━━ SOURCE MATERIAL ━━
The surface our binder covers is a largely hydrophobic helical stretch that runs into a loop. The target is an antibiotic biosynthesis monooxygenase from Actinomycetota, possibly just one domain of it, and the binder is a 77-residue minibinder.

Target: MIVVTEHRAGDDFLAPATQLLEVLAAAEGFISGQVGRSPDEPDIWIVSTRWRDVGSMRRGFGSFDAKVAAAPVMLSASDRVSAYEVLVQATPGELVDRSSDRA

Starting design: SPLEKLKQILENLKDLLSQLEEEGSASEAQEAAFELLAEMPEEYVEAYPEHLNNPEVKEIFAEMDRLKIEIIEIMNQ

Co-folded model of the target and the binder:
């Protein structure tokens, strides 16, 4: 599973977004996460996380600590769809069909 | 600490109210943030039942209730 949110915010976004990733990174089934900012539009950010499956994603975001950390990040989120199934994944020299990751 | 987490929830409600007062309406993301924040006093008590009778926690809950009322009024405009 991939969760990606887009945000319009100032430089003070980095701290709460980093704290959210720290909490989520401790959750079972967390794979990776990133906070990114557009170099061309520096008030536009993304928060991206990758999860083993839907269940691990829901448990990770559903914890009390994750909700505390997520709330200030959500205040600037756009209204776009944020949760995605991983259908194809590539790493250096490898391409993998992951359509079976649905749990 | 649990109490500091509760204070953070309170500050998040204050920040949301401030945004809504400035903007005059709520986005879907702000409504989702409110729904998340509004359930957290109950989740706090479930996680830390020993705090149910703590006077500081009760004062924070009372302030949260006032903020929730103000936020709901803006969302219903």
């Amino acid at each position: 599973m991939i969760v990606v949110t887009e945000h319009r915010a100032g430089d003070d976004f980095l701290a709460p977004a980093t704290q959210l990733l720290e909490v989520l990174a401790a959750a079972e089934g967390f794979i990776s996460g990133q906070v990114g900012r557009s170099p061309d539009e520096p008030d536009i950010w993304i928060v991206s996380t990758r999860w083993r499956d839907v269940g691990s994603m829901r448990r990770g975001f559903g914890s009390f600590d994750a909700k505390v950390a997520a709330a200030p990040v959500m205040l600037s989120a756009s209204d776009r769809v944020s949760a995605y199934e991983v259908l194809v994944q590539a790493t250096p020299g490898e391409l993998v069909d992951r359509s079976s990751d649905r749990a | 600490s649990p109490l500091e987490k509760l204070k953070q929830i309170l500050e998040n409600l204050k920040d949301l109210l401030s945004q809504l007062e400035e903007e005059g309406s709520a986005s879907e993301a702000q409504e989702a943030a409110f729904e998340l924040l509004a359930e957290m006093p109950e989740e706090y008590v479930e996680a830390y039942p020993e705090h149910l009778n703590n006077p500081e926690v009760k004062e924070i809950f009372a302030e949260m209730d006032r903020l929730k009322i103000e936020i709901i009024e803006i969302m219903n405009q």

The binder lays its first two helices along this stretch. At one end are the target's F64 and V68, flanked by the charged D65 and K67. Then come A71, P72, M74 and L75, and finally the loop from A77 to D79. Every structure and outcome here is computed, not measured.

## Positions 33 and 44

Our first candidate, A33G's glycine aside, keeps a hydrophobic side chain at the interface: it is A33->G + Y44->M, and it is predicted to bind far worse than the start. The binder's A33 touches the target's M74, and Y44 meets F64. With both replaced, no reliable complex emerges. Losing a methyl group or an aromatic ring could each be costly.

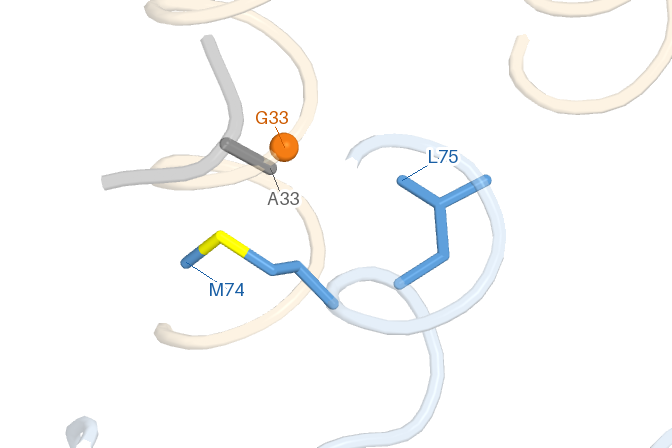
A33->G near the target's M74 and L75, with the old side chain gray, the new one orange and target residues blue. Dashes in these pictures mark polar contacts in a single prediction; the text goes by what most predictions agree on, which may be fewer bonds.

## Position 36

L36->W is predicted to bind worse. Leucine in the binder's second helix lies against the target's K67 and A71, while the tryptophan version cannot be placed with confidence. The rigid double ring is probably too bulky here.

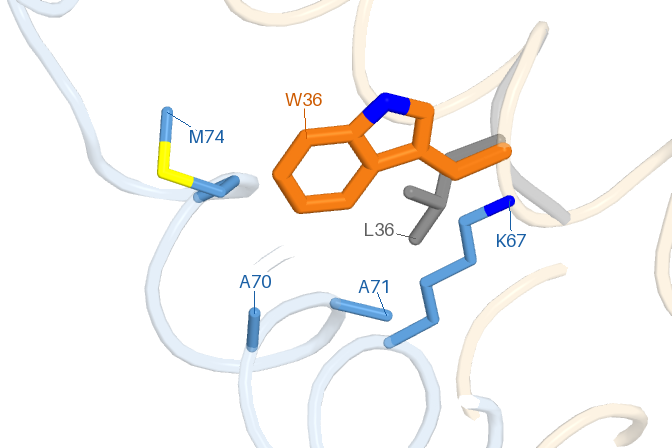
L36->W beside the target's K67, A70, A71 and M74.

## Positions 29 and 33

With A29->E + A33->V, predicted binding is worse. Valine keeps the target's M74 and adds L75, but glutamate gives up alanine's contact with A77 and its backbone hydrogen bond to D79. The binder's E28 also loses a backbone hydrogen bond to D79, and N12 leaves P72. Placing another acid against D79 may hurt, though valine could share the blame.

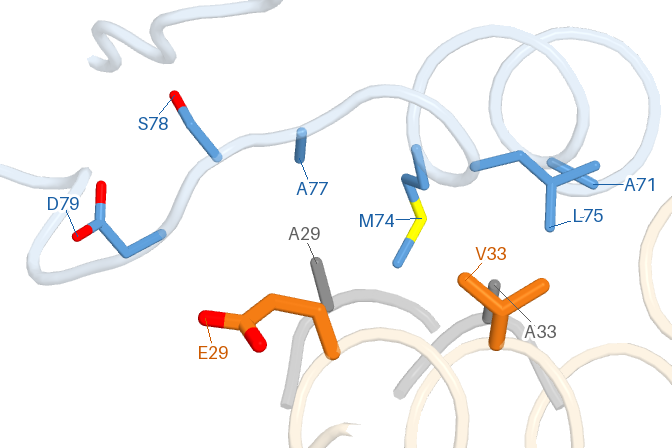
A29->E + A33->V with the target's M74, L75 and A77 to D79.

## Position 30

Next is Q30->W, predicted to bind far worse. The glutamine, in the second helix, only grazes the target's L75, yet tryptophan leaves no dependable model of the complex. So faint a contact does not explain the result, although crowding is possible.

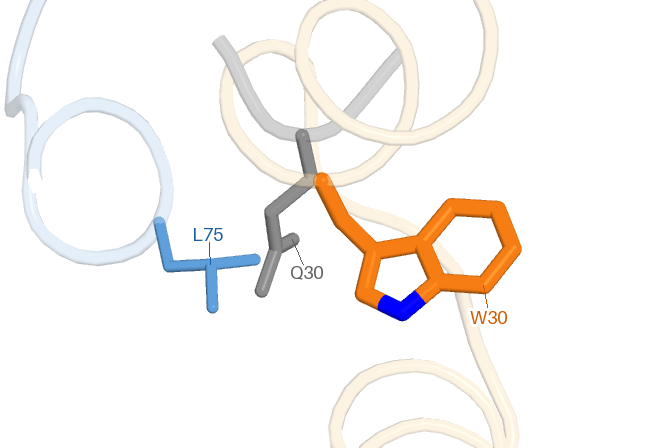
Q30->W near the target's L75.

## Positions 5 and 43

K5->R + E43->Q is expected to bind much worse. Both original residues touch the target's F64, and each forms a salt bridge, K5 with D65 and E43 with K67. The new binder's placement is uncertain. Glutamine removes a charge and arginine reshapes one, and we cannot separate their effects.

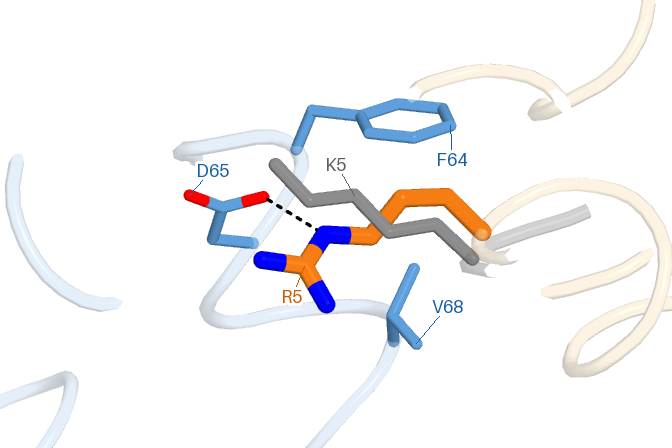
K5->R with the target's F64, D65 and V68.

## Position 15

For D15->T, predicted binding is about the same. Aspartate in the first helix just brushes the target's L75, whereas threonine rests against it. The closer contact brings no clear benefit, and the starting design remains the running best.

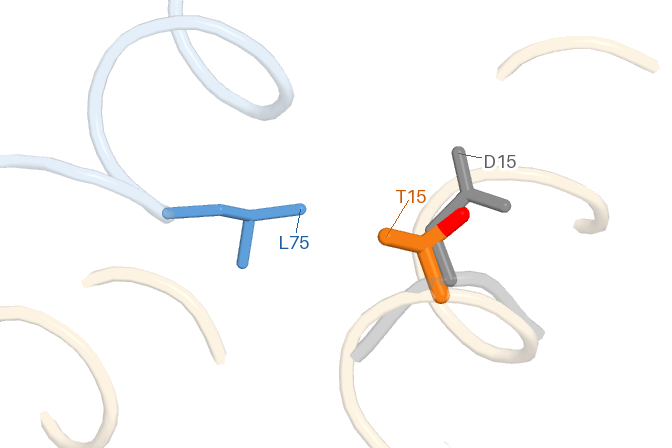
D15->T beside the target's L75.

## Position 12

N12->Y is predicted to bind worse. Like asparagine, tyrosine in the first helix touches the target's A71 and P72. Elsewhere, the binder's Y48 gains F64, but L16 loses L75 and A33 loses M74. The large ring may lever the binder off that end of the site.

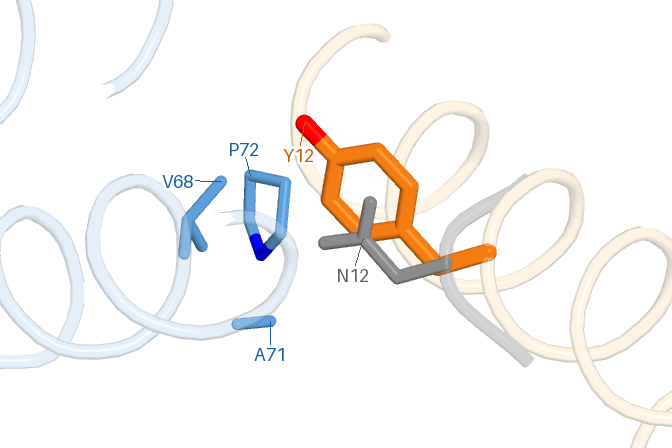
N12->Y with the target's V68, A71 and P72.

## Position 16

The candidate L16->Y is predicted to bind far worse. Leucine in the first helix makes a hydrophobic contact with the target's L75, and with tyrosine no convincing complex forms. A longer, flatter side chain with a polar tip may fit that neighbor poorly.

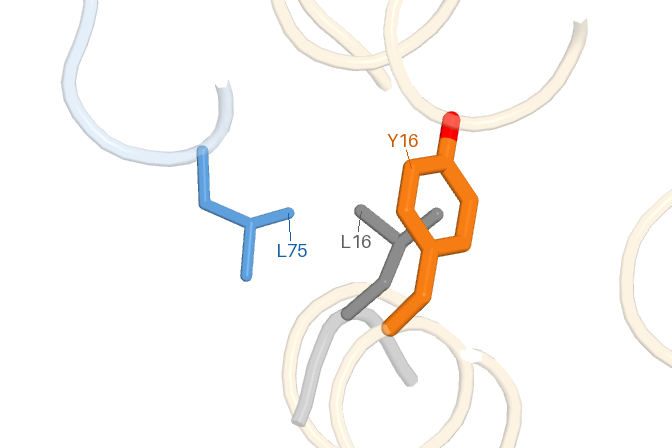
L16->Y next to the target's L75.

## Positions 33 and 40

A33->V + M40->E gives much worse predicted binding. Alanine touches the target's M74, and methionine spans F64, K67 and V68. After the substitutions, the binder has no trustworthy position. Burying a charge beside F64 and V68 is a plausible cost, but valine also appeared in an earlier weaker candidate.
━━━
The lines above that hold the word "valine" need counting; write the count and nothing more.

ANSWER TO THIS TASK: 2